:: What to work on ::
Retyping should cover only the lines from the one containing "Leu11Pro changed a" through the final line of the records, with pictures omitted.

:: Data to process ::
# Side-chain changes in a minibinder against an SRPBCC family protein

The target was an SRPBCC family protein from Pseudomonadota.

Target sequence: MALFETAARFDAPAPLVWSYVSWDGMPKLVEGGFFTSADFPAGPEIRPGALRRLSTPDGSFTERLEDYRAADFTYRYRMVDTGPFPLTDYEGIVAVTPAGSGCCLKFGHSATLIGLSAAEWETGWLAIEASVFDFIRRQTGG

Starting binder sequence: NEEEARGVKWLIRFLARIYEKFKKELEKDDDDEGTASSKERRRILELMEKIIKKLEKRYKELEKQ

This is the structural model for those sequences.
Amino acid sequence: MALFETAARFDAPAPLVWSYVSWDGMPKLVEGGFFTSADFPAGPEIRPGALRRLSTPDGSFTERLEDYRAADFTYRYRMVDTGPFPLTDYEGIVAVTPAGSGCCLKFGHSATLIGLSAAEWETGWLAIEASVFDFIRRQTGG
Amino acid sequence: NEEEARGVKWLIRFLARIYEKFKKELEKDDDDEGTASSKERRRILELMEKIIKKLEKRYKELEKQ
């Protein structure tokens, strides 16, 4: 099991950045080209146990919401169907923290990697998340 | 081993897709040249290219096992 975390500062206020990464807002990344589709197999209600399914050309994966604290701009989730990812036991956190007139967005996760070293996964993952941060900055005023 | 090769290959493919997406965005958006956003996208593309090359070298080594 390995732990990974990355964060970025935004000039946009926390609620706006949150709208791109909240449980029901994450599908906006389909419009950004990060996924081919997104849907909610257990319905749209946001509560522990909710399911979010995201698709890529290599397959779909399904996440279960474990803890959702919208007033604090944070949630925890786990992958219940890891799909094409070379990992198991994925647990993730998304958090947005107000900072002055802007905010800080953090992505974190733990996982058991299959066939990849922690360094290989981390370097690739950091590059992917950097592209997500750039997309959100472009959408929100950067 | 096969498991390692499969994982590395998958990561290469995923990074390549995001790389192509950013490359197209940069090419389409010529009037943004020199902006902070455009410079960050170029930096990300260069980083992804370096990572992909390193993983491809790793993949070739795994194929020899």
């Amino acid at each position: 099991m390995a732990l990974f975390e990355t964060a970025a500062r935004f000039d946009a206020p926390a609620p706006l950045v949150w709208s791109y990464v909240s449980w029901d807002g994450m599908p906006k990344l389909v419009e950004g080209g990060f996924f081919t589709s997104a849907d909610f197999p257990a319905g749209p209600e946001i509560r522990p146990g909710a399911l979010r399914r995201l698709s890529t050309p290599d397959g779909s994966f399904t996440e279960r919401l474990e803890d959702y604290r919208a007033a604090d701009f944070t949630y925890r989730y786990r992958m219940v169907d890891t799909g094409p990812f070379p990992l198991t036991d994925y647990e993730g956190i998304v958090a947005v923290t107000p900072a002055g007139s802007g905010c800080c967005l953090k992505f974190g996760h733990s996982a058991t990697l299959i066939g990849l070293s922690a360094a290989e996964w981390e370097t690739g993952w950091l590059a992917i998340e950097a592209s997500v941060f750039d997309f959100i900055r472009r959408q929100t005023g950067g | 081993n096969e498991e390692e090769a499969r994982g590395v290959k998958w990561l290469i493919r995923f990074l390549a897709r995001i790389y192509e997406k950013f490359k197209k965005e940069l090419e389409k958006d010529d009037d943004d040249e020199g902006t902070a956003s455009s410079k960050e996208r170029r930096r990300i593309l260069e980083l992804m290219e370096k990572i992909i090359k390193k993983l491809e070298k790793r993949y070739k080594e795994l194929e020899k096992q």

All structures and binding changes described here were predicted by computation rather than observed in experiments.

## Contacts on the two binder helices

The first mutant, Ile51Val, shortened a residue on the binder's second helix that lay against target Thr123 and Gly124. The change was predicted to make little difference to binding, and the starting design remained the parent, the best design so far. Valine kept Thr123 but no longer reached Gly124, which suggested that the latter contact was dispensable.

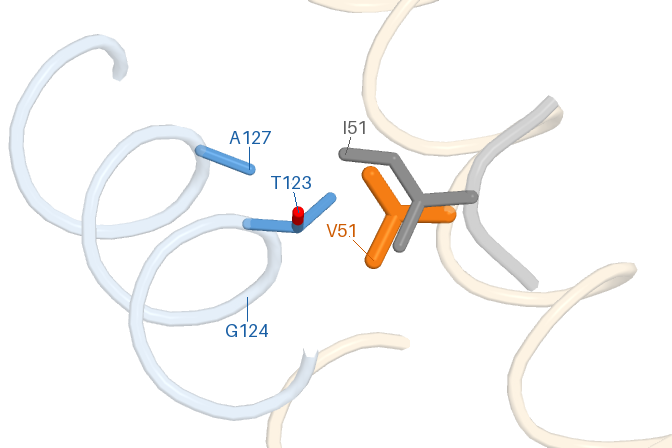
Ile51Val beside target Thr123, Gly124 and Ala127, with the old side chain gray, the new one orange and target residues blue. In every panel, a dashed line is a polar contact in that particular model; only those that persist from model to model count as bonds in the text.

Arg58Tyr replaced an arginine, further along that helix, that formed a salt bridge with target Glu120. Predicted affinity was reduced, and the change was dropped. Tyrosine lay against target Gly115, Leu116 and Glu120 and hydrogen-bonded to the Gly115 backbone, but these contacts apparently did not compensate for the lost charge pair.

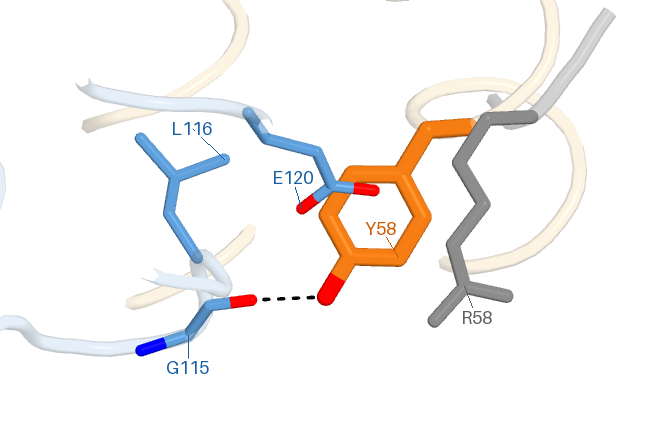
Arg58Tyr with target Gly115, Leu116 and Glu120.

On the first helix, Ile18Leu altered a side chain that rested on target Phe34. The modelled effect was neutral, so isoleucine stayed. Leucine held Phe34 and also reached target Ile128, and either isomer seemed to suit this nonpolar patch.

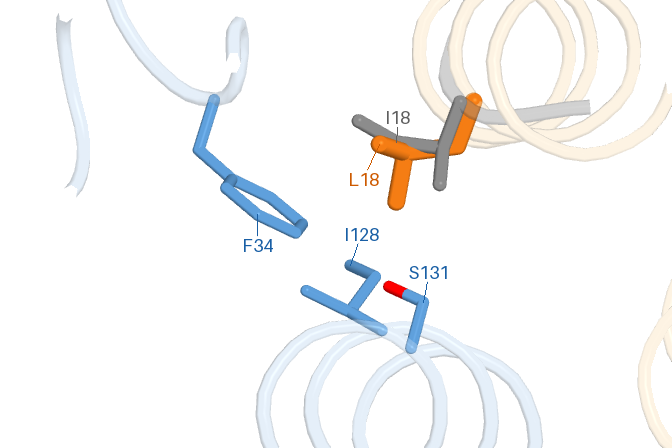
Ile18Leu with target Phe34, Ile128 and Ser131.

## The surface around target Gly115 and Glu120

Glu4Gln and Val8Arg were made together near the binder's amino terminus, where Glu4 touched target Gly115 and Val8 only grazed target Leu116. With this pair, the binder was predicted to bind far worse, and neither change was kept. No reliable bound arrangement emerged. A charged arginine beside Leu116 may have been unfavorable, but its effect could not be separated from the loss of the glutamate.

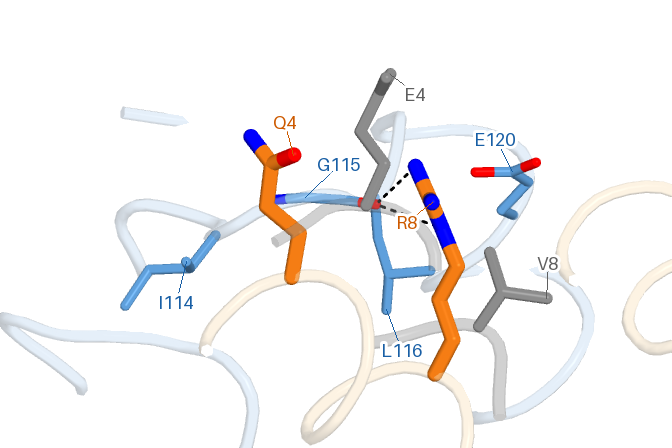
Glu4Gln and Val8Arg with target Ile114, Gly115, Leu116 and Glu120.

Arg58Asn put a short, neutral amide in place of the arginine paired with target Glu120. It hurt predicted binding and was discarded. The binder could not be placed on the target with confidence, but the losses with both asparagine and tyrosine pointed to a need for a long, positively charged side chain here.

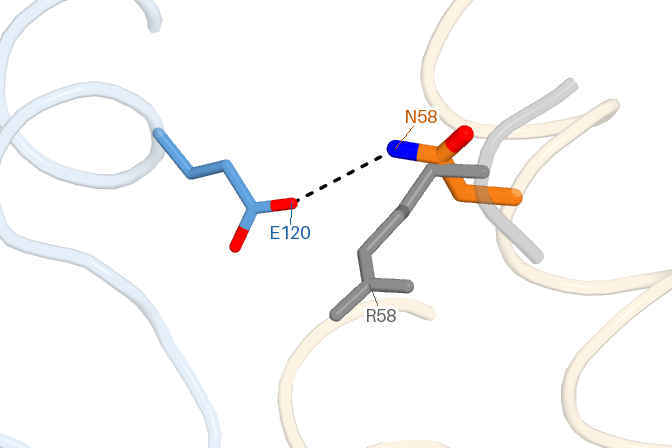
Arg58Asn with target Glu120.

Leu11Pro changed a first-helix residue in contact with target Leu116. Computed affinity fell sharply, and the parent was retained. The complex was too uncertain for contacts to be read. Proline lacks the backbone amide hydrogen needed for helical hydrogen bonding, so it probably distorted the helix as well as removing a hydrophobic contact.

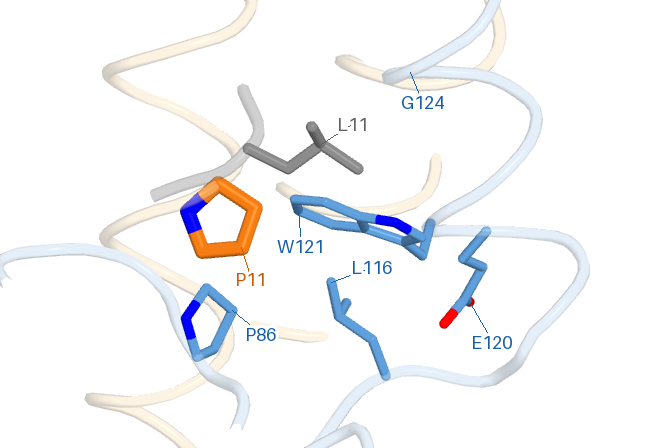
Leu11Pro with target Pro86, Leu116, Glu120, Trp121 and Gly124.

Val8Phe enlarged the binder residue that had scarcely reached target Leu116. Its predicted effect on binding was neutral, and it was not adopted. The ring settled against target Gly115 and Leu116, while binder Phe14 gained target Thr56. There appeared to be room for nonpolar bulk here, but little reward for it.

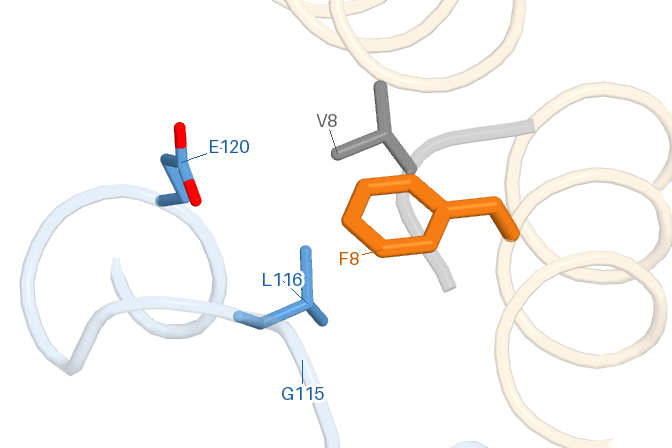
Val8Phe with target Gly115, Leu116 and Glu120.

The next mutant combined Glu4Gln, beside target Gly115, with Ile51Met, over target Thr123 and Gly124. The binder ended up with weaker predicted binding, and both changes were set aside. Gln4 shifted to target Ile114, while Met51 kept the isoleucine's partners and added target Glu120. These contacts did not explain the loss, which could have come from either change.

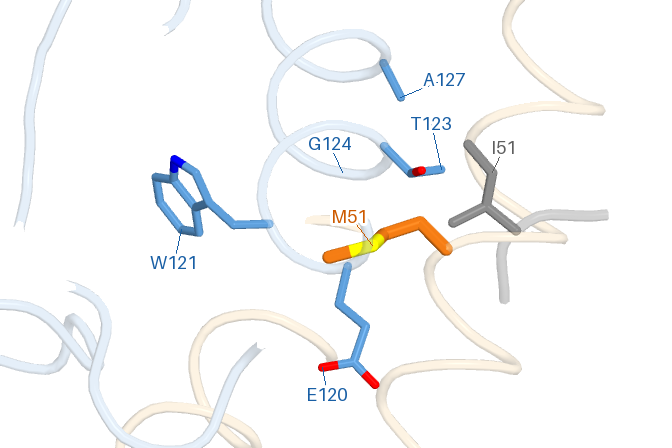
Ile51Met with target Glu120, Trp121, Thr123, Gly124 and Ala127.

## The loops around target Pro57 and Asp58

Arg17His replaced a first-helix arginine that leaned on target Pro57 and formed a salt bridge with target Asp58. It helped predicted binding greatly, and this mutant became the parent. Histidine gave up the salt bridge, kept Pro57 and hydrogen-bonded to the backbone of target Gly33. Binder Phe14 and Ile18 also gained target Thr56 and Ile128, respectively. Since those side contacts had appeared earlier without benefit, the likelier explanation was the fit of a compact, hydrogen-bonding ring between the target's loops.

:: Output of the exercise ::
Leu11Pro changed a first-helix residue in contact with target Leu116. Computed affinity fell sharply, and the parent was retained. The complex was too uncertain for contacts to be read. Proline lacks the backbone amide hydrogen needed for helical hydrogen bonding, so it probably distorted the helix as well as removing a hydrophobic contact.

Leu11Pro with target Pro86, Leu116, Glu120, Trp121 and Gly124.

Val8Phe enlarged the binder residue that had scarcely reached target Leu116. Its predicted effect on binding was neutral, and it was not adopted. The ring settled against target Gly115 and Leu116, while binder Phe14 gained target Thr56. There appeared to be room for nonpolar bulk here, but little reward for it.

Val8Phe with target Gly115, Leu116 and Glu120.

The next mutant combined Glu4Gln, beside target Gly115, with Ile51Met, over target Thr123 and Gly124. The binder ended up with weaker predicted binding, and both changes were set aside. Gln4 shifted to target Ile114, while Met51 kept the isoleucine's partners and added target Glu120. These contacts did not explain the loss, which could have come from either change.

Ile51Met with target Glu120, Trp121, Thr123, Gly124 and Ala127.

## The loops around target Pro57 and Asp58

Arg17His replaced a first-helix arginine that leaned on target Pro57 and formed a salt bridge with target Asp58. It helped predicted binding greatly, and this mutant became the parent. Histidine gave up the salt bridge, kept Pro57 and hydrogen-bonded to the backbone of target Gly33. Binder Phe14 and Ile18 also gained target Thr56 and Ile128, respectively. Since those side contacts had appeared earlier without benefit, the likelier explanation was the fit of a compact, hydrogen-bonding ring between the target's loops.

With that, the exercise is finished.